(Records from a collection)

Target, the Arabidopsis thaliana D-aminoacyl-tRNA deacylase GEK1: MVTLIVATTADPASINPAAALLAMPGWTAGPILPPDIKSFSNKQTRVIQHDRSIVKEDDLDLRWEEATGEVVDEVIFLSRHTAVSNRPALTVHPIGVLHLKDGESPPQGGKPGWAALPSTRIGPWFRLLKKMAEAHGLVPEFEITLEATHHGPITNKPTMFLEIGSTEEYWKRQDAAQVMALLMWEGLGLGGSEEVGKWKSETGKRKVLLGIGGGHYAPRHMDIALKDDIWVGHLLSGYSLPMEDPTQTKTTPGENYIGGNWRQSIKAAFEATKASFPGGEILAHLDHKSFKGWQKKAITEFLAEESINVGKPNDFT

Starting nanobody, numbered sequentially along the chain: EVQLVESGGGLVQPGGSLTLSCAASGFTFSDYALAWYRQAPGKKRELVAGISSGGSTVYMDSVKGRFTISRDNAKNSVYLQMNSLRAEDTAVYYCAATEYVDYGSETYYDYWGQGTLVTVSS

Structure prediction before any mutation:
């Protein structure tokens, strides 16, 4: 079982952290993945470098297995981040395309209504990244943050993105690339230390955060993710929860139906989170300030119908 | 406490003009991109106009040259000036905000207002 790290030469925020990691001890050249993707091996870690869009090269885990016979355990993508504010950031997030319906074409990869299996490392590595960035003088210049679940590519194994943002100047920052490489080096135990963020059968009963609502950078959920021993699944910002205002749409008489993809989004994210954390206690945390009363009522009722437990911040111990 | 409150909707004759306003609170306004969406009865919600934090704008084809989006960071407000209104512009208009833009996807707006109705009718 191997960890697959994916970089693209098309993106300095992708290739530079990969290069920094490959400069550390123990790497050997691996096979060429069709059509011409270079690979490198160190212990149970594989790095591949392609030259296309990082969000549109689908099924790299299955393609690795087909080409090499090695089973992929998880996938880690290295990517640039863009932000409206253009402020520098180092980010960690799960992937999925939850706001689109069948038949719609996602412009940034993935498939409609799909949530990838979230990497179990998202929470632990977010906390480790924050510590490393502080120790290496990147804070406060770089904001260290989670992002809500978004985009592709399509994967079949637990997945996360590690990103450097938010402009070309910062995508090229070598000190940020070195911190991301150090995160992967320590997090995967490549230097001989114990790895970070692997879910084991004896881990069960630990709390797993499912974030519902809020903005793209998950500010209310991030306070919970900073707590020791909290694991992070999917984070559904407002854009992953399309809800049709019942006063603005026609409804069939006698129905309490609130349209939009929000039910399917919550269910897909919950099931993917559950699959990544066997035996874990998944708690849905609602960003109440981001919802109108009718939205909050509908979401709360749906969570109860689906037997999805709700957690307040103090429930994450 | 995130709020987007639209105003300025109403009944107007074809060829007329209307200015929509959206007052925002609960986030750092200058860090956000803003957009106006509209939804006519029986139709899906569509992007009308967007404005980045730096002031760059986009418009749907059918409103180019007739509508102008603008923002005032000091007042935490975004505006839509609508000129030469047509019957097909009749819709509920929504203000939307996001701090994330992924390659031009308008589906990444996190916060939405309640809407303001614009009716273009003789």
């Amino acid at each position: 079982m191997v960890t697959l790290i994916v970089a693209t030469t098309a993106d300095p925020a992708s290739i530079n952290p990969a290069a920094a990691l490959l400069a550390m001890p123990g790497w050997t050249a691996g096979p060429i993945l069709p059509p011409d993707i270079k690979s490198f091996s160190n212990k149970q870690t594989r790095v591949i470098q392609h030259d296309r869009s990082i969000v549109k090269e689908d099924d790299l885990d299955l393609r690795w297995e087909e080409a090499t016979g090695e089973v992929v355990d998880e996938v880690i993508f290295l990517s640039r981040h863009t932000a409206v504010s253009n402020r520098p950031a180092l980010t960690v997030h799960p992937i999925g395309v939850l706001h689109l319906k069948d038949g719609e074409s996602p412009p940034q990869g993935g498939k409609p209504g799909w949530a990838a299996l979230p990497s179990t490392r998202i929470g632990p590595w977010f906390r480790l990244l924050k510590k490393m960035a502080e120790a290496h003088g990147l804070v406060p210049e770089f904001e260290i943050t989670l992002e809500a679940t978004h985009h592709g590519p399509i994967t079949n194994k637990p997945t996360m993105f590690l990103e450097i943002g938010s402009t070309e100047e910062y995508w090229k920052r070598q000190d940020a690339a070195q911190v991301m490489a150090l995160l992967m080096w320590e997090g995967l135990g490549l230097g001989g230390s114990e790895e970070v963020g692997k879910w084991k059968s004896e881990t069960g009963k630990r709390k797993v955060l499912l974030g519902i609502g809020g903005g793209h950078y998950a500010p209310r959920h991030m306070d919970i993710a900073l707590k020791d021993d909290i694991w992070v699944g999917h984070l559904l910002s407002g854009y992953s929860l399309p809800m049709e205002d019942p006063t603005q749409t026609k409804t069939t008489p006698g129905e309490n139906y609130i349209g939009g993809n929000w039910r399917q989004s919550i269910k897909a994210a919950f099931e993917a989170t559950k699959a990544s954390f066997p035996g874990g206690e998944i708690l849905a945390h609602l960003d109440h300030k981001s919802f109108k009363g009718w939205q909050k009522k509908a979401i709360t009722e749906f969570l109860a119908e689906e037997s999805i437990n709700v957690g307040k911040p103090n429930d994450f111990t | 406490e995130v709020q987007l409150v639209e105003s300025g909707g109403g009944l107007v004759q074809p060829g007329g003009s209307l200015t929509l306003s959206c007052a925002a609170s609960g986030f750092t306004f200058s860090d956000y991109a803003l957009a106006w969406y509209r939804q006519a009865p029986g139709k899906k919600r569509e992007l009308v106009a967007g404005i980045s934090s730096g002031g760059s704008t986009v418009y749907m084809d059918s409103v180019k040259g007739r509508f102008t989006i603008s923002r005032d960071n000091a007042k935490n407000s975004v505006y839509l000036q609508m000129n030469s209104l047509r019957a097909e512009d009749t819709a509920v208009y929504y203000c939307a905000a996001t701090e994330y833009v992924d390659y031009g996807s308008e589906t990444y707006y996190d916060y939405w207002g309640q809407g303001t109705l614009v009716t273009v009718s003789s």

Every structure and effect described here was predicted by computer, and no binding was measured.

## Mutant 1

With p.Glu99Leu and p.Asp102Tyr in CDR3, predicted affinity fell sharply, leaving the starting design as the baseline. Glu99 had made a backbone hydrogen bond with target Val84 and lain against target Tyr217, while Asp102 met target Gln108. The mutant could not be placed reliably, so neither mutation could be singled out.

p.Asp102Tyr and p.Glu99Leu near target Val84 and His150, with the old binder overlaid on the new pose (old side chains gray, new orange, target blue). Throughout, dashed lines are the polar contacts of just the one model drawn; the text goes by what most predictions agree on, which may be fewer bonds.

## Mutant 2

...

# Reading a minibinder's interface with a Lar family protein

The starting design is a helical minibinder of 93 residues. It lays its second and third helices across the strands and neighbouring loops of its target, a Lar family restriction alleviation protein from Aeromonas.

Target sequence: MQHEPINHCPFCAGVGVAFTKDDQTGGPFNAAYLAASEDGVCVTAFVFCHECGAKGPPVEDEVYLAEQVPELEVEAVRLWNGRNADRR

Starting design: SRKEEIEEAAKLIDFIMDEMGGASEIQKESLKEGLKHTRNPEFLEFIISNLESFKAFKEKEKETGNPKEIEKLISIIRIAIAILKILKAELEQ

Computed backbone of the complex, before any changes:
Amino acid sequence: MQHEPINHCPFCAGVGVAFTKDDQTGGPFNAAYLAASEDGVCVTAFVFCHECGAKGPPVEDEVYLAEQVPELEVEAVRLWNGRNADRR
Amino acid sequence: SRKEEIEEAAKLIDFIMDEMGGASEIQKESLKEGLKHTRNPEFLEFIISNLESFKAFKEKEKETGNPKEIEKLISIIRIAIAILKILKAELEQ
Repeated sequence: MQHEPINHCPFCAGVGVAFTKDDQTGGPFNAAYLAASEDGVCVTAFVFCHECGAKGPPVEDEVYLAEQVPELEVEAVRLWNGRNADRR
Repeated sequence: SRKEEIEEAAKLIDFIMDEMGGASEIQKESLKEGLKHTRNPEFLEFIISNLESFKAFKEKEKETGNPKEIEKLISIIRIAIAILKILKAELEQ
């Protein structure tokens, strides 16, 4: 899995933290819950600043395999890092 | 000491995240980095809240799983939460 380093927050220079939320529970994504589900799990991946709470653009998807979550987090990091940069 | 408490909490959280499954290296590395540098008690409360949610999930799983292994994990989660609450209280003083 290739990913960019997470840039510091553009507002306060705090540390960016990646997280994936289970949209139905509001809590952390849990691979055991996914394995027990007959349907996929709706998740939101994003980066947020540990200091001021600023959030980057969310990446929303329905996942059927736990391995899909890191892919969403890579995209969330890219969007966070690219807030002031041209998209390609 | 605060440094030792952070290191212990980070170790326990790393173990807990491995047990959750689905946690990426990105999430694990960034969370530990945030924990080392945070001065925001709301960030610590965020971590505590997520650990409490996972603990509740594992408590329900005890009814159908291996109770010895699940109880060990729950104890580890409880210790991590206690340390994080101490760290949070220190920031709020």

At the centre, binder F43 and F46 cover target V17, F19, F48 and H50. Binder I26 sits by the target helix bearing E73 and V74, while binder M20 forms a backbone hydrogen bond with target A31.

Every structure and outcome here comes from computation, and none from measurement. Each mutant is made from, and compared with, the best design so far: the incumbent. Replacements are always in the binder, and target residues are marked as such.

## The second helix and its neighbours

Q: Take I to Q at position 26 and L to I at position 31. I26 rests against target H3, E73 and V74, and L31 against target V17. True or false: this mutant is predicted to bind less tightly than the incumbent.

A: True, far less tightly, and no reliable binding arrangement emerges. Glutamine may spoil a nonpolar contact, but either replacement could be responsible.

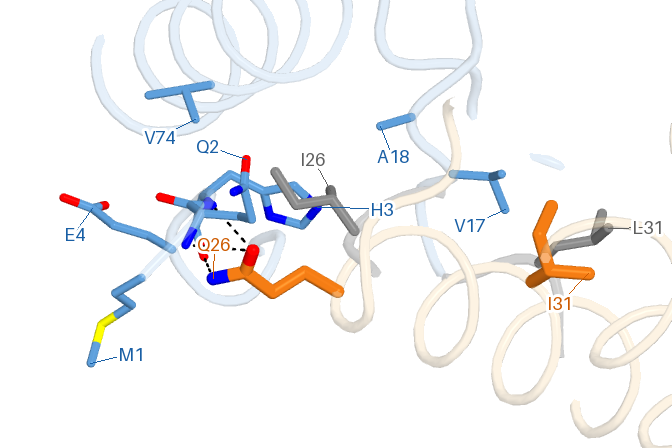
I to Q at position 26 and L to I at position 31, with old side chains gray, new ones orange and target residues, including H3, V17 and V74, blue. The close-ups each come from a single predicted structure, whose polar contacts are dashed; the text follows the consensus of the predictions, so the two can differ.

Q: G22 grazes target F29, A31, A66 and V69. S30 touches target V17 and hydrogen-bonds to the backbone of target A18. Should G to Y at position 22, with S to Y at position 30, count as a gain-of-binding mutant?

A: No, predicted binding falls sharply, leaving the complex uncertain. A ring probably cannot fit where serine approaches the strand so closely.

WHAT TO WORK ON: Every line in the records above that contains the word "MQHEPINHCPFCAGVGVAFTKDDQTGGPFNAAYLAASEDGVCVTAFVFCHECGAKGPPVEDEVYLAEQVPELEVEAVRLWNGRNADRR" should be copied out.

TASK ANSWER:
Target sequence: MQHEPINHCPFCAGVGVAFTKDDQTGGPFNAAYLAASEDGVCVTAFVFCHECGAKGPPVEDEVYLAEQVPELEVEAVRLWNGRNADRR
Amino acid sequence: MQHEPINHCPFCAGVGVAFTKDDQTGGPFNAAYLAASEDGVCVTAFVFCHECGAKGPPVEDEVYLAEQVPELEVEAVRLWNGRNADRR
Repeated sequence: MQHEPINHCPFCAGVGVAFTKDDQTGGPFNAAYLAASEDGVCVTAFVFCHECGAKGPPVEDEVYLAEQVPELEVEAVRLWNGRNADRR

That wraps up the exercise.